2 〈人格〉が因果帰属上の概念ではなく選択帰属上の概念であることは、第1章第1節でのルーマンの議論ですでにみた。また、社会的構築主義の立場からは、〈パーソナリティ〉が、他人から区別される個人の内面に存在する態度や性向や気質の原因であるという、伝統的な見方が批判され、社会的に構築されたものであるとされている(Burr[1995=1997:26-49])。もちろんこれは「生まれではなく育ち」という話しではない。

3 《全体的かつ個別的に》(Foucault[1979=1983])というフーコーの議論を参照。また、身体を生産しかつ管理する権力について、内田隆三[1997]参照。

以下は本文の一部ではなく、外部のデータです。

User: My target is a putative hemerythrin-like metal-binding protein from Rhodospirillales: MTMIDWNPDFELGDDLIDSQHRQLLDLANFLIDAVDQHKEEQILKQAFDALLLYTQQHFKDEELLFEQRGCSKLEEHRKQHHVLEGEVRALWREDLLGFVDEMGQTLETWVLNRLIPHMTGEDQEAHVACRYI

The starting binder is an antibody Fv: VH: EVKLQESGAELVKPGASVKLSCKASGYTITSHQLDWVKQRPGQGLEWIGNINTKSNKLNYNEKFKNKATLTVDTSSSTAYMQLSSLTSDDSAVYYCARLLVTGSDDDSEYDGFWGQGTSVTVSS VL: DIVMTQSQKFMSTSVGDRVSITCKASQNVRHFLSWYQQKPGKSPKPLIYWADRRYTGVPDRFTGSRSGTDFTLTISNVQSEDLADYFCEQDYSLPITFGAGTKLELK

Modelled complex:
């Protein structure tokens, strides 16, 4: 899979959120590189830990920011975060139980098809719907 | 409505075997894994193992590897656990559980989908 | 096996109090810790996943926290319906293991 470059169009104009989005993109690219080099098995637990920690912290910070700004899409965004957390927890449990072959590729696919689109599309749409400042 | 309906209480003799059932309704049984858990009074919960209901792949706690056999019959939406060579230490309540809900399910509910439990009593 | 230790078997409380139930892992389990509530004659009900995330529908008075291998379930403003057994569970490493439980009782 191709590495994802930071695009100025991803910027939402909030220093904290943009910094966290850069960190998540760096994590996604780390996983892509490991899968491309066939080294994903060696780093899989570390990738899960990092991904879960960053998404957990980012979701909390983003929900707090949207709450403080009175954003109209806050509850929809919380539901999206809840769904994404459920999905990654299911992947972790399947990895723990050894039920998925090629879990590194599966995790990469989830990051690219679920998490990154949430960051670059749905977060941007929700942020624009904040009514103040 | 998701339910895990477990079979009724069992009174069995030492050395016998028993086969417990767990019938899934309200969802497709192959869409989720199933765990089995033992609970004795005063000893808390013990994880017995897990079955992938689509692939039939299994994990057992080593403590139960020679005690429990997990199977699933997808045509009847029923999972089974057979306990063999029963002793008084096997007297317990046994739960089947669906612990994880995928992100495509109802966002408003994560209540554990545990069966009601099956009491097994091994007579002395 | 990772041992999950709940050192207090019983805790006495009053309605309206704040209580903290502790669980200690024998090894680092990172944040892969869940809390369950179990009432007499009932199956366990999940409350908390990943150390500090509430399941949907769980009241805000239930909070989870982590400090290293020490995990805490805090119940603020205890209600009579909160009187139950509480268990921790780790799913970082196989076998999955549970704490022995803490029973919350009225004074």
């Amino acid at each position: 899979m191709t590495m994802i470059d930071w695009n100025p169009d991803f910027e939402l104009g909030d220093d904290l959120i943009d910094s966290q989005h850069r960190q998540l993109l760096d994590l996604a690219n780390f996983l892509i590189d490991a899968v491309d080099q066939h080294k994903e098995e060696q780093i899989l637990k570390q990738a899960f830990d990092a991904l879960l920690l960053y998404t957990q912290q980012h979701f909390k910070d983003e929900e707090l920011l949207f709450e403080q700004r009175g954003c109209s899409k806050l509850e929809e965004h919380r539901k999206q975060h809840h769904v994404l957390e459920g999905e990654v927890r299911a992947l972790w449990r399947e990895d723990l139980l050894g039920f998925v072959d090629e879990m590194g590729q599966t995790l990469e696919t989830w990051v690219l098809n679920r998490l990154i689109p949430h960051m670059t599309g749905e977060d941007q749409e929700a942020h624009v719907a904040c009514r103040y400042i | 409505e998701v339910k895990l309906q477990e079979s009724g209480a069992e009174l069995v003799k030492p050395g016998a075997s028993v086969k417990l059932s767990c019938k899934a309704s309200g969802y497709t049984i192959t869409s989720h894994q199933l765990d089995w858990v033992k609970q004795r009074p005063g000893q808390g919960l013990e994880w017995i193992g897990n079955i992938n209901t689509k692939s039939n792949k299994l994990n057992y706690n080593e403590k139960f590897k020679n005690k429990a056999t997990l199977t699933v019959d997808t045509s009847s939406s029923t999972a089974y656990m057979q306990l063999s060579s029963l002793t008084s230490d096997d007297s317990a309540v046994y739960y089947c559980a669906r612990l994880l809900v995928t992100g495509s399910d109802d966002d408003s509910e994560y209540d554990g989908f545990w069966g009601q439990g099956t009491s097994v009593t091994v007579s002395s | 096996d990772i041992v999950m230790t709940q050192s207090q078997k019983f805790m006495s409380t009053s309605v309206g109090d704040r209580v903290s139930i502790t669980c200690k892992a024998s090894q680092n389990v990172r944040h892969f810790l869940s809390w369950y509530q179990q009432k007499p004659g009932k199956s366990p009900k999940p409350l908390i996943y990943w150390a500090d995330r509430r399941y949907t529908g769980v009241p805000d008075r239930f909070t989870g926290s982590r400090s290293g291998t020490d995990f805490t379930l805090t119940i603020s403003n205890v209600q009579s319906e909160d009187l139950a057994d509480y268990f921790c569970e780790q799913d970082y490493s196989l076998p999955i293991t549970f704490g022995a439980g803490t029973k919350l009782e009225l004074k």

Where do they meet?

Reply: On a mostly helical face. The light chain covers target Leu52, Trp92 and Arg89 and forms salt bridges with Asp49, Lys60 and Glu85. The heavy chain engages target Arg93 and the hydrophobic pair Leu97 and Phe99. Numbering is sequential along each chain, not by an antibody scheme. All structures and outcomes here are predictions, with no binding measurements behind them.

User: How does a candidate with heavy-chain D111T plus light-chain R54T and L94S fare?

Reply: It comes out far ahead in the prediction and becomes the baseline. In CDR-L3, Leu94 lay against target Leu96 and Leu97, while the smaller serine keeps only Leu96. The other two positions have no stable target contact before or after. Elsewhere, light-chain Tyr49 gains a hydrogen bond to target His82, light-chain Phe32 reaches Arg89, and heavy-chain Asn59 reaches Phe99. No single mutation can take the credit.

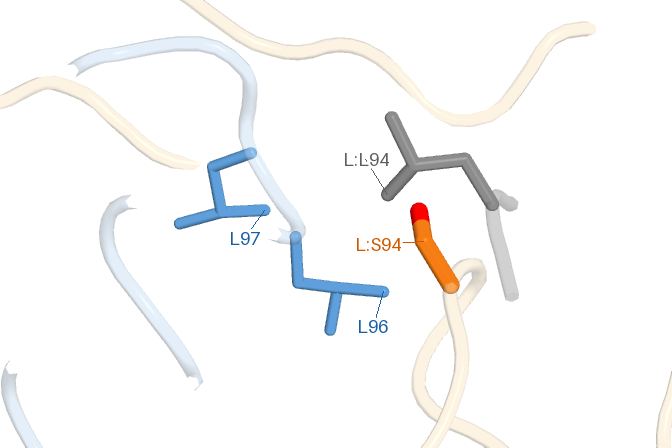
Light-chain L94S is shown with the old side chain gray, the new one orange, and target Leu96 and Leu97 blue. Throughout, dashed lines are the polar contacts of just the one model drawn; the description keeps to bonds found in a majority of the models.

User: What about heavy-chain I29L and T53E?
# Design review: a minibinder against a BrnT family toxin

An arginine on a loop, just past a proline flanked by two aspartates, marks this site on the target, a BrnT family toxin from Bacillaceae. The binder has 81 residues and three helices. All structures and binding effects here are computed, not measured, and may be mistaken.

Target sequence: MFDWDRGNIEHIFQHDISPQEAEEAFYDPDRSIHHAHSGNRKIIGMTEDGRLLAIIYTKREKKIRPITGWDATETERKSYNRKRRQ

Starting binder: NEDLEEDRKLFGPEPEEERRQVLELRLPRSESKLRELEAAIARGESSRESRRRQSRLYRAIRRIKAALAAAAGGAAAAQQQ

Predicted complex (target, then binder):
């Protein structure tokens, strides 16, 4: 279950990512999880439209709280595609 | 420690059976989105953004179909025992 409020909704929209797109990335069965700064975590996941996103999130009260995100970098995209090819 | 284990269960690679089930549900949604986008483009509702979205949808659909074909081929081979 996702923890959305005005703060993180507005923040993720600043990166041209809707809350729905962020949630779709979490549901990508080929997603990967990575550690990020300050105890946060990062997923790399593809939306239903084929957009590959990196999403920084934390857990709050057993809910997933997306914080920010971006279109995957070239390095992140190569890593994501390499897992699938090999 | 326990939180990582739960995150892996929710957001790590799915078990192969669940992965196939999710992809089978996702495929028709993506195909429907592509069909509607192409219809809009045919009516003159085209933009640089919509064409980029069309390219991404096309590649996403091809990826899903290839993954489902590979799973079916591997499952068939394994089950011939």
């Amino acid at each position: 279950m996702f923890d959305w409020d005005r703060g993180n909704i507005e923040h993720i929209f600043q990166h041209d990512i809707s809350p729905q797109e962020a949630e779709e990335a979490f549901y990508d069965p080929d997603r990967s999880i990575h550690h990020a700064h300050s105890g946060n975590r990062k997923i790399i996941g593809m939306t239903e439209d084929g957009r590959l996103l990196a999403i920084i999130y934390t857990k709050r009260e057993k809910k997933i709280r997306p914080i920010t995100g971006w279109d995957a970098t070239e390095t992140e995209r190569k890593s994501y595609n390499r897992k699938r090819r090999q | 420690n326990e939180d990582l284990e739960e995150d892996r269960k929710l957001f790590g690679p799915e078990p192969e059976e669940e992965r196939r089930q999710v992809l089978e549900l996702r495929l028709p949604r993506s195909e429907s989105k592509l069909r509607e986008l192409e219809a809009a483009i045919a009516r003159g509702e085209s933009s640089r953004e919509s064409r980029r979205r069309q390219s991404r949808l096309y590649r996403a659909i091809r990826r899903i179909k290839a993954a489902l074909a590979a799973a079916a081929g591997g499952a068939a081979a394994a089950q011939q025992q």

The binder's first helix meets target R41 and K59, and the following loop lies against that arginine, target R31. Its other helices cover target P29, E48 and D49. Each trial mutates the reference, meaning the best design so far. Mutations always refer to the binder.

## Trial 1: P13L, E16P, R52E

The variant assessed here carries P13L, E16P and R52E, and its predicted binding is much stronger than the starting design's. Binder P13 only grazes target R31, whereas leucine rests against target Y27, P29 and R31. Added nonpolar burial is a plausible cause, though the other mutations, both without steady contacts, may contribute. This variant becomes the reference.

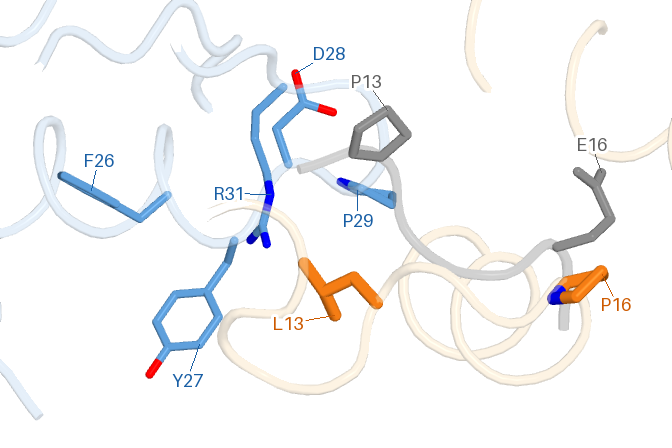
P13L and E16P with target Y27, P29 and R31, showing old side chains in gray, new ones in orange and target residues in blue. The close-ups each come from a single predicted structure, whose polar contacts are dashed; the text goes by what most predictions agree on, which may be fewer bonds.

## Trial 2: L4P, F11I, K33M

4 ジャック・デリダによる有名な言語行為論批判によれば、ある言明がコンスタティヴであるかパフォーマティヴであるかを区別することは不可能である(Derrida[1972=1988])。あらゆる記号は、それを話した現前的な(いまここの)主体と結びつき、その本来のコンテクストにおいてコンスタティヴな機能を持つが、同時にその記号はあらゆるコンテクストへ引用可能である。これはデリダの有名な区別で、前者がパロール(話し言葉)、後者がエクリチュール(書き言葉)の機能である。言語や記号は本来、引用可能性に開かれていることによって存在している。東浩紀[1998:14-18]を参照。